# PROBLEM TO SOLVE
Please retype the listing below exactly, from its opening line through the line where "The predicted pose" appears.
- Opening Delimiter -
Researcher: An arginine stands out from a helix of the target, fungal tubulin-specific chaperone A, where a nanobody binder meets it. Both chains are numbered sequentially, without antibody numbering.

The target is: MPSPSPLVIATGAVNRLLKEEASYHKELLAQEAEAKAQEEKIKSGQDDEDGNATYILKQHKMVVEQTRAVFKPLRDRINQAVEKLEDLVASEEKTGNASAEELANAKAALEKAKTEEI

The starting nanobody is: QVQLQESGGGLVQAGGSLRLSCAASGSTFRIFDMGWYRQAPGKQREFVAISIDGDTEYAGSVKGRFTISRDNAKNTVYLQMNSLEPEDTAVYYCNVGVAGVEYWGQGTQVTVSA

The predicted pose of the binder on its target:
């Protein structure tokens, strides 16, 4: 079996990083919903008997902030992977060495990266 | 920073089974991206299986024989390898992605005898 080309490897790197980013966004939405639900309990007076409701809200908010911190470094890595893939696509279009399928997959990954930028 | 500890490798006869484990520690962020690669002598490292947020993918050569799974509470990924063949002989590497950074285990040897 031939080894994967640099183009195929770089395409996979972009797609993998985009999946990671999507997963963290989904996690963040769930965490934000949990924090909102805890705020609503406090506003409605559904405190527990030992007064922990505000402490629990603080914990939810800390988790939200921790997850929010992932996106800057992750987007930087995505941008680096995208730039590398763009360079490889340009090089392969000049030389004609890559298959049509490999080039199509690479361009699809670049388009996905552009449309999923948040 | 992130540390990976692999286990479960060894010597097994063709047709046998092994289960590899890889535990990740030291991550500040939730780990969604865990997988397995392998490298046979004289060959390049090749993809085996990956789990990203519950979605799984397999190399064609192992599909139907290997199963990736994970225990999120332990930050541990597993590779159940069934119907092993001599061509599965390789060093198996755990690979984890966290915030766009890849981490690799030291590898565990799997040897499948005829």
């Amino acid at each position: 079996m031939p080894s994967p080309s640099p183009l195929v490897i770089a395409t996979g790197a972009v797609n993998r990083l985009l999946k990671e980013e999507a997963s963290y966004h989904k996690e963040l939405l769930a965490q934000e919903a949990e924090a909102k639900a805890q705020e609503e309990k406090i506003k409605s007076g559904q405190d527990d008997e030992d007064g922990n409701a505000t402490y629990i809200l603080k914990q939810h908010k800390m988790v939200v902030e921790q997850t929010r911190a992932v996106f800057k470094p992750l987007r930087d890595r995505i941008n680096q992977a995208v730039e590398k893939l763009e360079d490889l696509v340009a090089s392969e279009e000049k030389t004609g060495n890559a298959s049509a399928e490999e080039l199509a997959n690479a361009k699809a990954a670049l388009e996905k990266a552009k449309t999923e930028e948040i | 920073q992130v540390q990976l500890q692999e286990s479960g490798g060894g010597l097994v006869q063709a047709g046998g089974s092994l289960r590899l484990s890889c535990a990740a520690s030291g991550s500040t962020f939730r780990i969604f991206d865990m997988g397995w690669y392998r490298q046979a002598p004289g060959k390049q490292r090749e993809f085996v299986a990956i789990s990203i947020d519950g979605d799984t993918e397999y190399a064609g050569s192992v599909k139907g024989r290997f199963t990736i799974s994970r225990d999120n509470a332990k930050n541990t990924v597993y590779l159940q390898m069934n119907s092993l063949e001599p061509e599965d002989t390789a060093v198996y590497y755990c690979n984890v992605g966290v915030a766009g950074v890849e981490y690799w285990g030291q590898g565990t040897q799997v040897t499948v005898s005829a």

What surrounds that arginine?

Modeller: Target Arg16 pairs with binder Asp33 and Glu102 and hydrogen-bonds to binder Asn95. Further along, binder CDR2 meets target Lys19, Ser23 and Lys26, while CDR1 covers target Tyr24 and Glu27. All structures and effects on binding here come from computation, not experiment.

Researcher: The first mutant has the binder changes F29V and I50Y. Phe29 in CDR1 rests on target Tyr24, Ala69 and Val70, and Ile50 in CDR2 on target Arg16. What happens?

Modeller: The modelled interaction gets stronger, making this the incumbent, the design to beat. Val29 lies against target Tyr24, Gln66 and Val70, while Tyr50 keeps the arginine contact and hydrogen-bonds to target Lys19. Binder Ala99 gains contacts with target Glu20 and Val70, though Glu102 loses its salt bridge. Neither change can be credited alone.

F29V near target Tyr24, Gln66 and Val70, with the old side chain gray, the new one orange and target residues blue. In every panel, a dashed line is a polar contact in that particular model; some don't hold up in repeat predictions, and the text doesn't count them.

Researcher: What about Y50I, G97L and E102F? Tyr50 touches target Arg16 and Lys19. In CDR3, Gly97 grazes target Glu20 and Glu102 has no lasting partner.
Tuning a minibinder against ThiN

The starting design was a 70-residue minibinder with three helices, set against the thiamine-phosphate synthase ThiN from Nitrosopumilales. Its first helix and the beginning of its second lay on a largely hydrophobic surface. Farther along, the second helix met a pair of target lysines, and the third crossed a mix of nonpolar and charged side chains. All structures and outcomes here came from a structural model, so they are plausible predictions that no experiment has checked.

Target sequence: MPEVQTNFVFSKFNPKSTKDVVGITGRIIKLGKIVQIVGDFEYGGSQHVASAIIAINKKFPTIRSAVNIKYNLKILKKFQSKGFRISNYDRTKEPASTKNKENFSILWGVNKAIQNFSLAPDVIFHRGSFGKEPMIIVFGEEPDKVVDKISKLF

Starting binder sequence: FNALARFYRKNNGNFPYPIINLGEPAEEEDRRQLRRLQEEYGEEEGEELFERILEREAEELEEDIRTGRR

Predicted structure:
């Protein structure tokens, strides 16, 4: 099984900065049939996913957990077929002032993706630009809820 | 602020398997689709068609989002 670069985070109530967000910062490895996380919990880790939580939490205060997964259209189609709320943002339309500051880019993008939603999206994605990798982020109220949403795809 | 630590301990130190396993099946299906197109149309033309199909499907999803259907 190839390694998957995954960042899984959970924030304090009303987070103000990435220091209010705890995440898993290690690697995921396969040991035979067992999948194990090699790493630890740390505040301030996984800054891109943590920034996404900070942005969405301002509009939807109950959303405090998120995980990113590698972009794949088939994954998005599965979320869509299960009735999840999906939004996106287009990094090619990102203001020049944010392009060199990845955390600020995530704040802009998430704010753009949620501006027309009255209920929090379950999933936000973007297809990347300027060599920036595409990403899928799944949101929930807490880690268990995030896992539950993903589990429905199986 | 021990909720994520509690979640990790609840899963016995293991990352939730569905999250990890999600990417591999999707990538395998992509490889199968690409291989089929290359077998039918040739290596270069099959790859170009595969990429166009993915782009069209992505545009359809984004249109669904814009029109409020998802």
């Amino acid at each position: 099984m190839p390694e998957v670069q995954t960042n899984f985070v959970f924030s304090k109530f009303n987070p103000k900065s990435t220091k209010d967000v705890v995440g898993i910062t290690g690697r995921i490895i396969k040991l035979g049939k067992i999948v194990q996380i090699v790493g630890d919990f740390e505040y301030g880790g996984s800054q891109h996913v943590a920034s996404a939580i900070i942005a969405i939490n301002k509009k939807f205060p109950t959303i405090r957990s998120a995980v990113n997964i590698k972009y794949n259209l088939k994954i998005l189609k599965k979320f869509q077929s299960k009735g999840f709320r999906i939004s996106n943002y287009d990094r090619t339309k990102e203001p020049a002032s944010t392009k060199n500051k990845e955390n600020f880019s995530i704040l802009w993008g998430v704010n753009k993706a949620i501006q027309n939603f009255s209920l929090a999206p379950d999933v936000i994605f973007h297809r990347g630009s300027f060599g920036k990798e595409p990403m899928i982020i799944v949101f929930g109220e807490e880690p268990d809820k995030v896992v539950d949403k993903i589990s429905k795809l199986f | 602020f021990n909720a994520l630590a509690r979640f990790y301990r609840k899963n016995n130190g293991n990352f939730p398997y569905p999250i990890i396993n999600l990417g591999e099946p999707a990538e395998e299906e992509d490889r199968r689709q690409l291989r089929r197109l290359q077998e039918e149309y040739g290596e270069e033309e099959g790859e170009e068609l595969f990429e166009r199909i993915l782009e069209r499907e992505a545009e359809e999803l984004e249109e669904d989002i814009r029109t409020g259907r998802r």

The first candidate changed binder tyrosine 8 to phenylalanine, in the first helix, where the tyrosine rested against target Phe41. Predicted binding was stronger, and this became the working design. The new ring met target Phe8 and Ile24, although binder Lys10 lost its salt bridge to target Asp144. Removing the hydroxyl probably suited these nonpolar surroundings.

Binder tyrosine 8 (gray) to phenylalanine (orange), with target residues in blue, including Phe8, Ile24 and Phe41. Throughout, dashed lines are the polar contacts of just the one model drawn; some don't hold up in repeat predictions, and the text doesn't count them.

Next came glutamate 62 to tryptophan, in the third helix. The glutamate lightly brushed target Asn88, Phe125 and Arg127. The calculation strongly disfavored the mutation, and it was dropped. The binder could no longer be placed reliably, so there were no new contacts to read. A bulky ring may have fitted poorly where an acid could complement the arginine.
- Closing Delimiter -
# OUTPUT
Researcher: An arginine stands out from a helix of the target, fungal tubulin-specific chaperone A, where a nanobody binder meets it. Both chains are numbered sequentially, without antibody numbering.

The target is: MPSPSPLVIATGAVNRLLKEEASYHKELLAQEAEAKAQEEKIKSGQDDEDGNATYILKQHKMVVEQTRAVFKPLRDRINQAVEKLEDLVASEEKTGNASAEELANAKAALEKAKTEEI

The starting nanobody is: QVQLQESGGGLVQAGGSLRLSCAASGSTFRIFDMGWYRQAPGKQREFVAISIDGDTEYAGSVKGRFTISRDNAKNTVYLQMNSLEPEDTAVYYCNVGVAGVEYWGQGTQVTVSA

The predicted pose of the binder on its target:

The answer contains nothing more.